§ Exercise details
From the listing below, give again exactly the lines from the line with "Tutor: Predicted affinity drops, with" to the line with "Student: What happens", ends included, without any pictures.

Task input Start Marker

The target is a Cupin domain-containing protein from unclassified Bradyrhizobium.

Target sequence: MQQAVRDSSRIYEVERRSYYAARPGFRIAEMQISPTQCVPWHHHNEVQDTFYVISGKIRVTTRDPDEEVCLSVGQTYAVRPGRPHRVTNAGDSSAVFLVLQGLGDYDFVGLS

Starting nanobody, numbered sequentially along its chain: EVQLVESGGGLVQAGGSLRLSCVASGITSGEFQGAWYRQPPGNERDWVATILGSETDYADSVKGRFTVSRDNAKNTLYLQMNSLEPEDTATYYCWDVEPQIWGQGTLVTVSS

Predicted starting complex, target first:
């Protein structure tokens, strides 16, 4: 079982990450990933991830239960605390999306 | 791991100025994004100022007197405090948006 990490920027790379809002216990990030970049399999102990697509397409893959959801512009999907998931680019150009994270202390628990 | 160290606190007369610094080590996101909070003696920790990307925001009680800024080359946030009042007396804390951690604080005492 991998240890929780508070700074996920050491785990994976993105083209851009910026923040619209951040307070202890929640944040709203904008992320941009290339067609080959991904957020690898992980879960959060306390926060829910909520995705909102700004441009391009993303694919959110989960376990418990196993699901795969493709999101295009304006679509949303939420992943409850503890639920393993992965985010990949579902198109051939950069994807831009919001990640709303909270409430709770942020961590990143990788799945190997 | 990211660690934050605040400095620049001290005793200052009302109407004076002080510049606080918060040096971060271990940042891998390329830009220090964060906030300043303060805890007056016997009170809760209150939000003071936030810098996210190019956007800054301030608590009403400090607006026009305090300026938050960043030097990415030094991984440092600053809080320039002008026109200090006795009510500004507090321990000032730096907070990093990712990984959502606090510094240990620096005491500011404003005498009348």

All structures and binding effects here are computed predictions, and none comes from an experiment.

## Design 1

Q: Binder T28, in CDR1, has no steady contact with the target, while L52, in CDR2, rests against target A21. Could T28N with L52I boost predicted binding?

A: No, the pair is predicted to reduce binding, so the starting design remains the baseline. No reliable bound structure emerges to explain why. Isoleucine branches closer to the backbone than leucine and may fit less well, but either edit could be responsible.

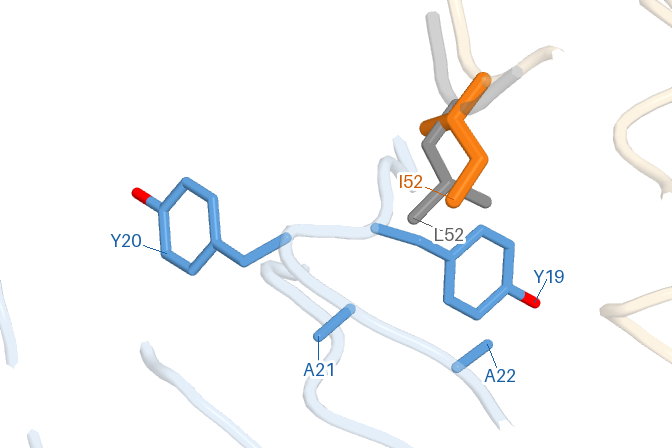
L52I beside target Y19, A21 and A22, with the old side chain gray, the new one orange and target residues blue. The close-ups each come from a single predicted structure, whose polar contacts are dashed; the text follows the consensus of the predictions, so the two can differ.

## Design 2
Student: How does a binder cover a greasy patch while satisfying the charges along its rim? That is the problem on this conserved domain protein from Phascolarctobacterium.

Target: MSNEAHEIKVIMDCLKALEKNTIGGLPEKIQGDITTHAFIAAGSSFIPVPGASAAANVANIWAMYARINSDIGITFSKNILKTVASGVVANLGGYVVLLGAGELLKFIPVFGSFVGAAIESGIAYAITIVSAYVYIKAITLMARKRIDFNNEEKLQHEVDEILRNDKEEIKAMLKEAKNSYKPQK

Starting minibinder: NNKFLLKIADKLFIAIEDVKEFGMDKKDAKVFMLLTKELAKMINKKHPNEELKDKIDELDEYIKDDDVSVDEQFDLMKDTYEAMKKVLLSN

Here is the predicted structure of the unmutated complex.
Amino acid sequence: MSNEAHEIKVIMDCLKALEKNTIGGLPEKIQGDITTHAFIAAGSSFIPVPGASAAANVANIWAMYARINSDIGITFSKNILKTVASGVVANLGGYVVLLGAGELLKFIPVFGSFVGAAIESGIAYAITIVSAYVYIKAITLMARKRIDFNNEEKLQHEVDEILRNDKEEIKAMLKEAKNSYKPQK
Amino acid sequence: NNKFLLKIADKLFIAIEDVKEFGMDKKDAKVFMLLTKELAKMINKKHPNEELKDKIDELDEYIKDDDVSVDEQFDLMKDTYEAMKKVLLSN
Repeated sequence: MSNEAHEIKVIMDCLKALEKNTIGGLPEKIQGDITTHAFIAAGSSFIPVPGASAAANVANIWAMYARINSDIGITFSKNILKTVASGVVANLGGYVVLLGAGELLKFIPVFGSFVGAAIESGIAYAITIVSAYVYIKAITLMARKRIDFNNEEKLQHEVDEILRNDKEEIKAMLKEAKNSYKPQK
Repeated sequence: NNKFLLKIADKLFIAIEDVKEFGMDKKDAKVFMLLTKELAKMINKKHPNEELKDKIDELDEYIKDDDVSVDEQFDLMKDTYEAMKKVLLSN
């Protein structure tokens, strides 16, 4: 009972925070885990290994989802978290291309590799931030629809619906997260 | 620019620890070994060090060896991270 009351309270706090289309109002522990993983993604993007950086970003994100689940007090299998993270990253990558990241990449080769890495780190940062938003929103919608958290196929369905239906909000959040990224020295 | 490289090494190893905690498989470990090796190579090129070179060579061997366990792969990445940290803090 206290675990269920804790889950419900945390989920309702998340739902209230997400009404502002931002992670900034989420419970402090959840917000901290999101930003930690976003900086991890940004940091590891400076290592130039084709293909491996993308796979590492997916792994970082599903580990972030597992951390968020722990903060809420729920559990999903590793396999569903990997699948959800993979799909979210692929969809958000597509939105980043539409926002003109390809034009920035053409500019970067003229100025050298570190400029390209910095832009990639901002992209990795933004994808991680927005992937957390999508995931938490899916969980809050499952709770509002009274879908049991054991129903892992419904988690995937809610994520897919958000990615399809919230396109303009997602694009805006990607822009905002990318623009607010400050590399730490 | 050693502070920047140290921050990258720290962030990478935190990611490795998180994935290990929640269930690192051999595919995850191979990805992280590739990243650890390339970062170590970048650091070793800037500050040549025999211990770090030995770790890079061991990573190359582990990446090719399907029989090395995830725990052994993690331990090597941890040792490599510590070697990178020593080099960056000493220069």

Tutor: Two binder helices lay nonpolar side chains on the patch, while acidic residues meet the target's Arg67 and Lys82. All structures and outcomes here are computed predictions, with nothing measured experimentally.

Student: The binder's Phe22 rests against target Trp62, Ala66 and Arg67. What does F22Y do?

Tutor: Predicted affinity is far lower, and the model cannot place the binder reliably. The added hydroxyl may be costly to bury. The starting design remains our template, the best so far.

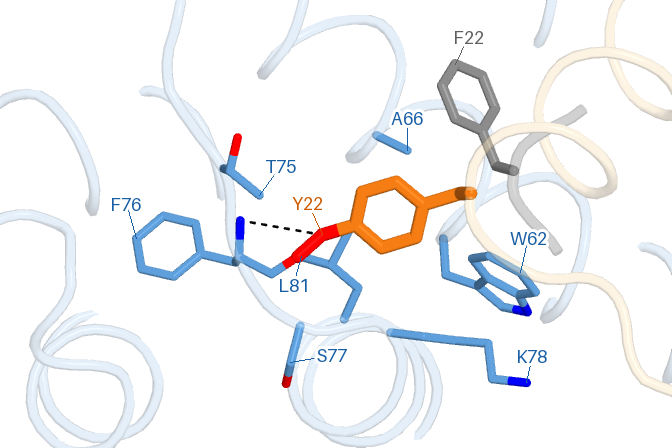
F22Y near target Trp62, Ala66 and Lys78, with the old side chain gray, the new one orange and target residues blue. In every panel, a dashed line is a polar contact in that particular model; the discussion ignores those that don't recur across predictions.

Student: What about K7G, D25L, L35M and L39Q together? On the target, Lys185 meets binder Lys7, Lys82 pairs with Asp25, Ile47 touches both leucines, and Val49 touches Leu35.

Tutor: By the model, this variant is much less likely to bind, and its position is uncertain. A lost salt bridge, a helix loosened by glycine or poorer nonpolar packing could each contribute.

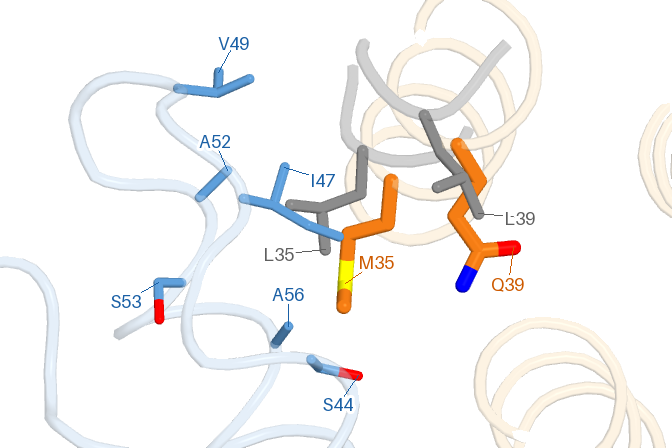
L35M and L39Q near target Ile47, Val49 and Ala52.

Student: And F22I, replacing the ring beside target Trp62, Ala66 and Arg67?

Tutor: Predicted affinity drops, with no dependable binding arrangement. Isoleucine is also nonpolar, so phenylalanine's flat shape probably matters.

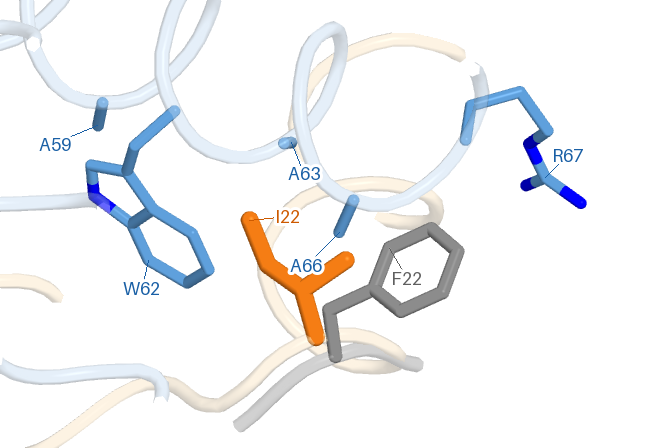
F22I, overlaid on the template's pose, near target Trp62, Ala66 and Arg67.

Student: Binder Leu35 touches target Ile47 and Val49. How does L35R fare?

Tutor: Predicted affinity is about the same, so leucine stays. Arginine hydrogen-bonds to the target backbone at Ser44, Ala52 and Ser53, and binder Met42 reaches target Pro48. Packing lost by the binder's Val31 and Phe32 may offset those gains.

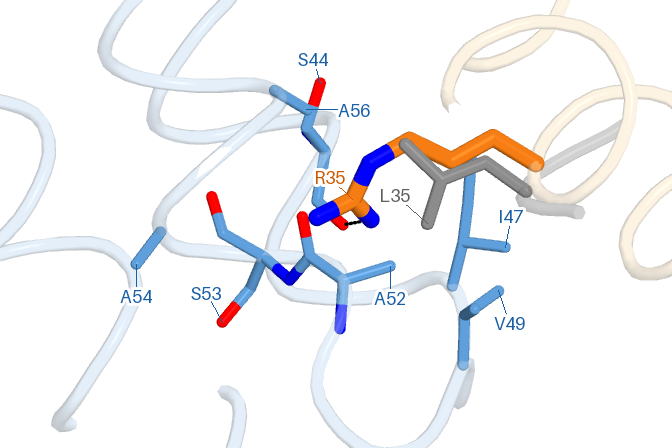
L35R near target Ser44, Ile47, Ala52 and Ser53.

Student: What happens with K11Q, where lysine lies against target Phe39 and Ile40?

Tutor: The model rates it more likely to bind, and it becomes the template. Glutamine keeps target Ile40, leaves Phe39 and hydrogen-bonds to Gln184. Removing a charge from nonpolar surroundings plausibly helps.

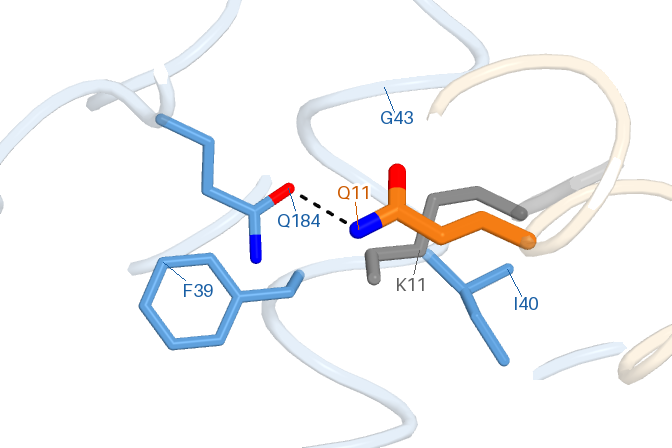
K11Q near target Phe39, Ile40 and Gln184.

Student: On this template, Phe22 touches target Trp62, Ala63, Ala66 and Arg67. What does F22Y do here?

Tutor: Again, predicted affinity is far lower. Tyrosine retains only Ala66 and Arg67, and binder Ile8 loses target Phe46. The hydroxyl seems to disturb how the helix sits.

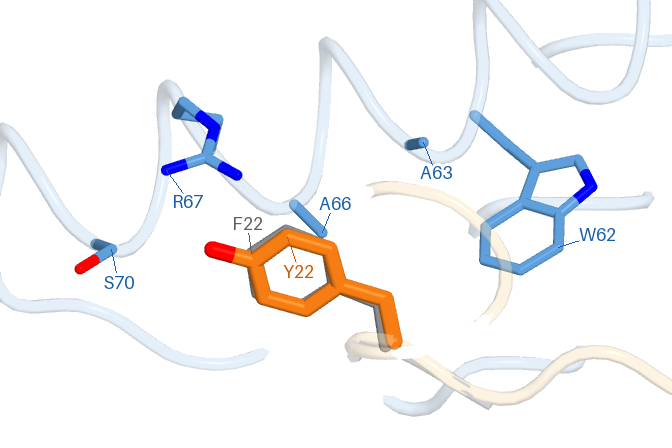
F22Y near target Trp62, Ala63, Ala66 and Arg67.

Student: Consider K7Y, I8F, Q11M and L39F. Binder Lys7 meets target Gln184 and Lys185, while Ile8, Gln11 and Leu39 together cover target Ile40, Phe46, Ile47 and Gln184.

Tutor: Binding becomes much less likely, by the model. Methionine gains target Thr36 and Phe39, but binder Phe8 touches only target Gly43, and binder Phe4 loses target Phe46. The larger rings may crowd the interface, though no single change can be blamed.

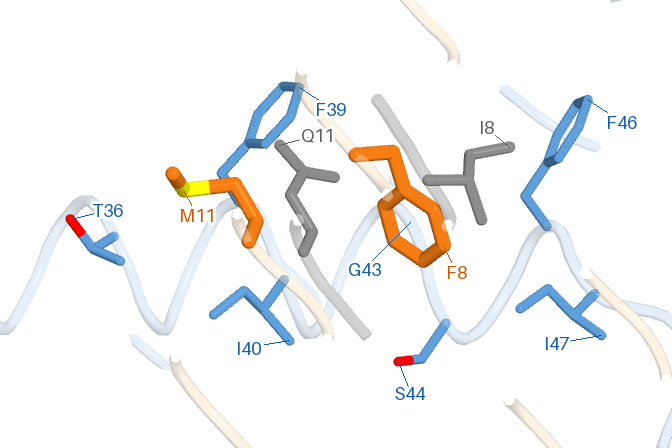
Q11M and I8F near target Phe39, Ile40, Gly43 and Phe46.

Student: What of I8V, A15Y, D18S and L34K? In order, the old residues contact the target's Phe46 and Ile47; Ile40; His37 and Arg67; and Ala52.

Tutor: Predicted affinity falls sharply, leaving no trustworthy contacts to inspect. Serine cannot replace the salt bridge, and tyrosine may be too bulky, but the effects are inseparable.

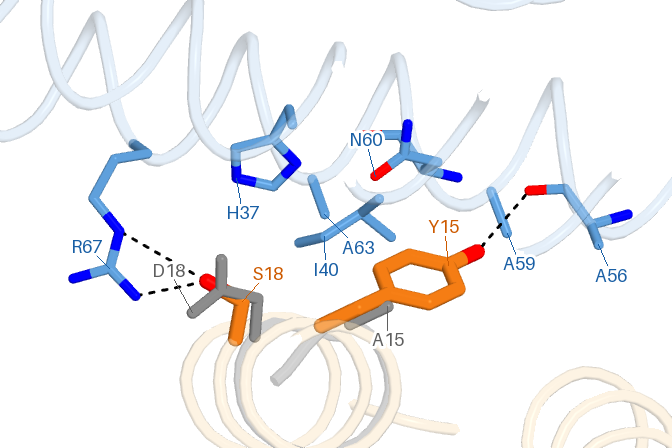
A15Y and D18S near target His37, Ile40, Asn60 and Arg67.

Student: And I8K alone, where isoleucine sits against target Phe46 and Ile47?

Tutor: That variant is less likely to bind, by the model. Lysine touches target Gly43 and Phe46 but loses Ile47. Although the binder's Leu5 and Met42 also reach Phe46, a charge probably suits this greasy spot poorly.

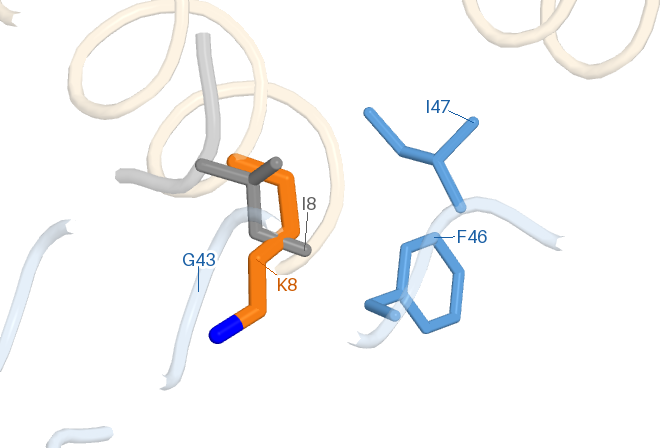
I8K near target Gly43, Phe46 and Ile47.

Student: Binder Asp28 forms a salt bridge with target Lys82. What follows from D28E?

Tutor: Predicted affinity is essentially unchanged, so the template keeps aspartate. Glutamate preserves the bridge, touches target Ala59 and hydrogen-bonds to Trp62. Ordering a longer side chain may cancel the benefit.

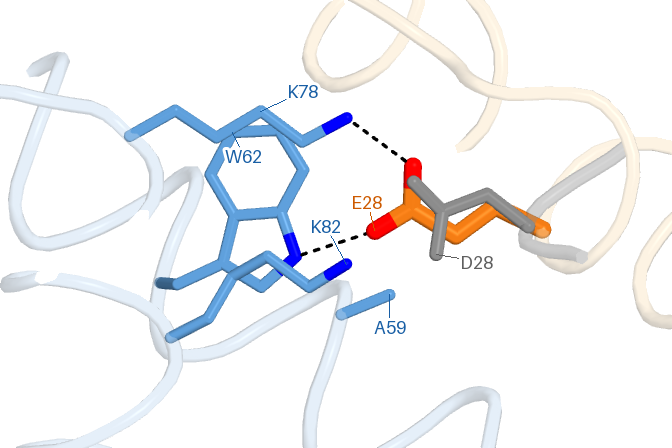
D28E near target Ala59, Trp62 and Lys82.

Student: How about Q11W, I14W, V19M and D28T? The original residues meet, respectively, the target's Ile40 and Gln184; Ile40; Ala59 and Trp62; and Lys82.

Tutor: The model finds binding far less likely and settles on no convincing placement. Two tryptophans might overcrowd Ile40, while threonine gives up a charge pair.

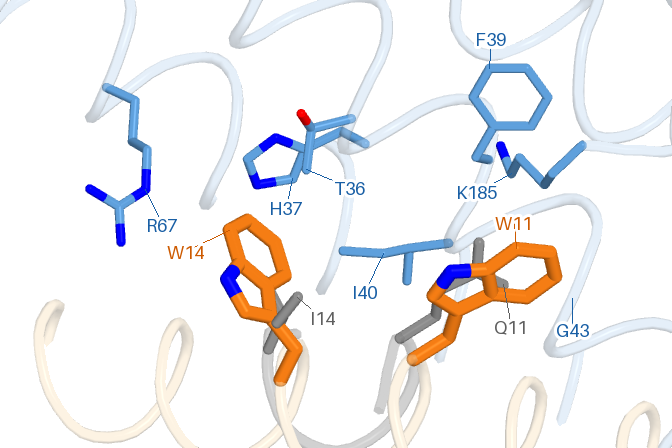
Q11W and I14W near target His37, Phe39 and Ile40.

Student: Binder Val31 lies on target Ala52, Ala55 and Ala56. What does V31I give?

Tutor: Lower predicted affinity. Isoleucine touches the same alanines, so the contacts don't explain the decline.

Task input End Marker

§ Answer for the task
Tutor: Predicted affinity drops, with no dependable binding arrangement. Isoleucine is also nonpolar, so phenylalanine's flat shape probably matters.

F22I, overlaid on the template's pose, near target Trp62, Ala66 and Arg67.

Student: Binder Leu35 touches target Ile47 and Val49. How does L35R fare?

Tutor: Predicted affinity is about the same, so leucine stays. Arginine hydrogen-bonds to the target backbone at Ser44, Ala52 and Ser53, and binder Met42 reaches target Pro48. Packing lost by the binder's Val31 and Phe32 may offset those gains.

L35R near target Ser44, Ile47, Ala52 and Ser53.

Student: What happens with K11Q, where lysine lies against target Phe39 and Ile40?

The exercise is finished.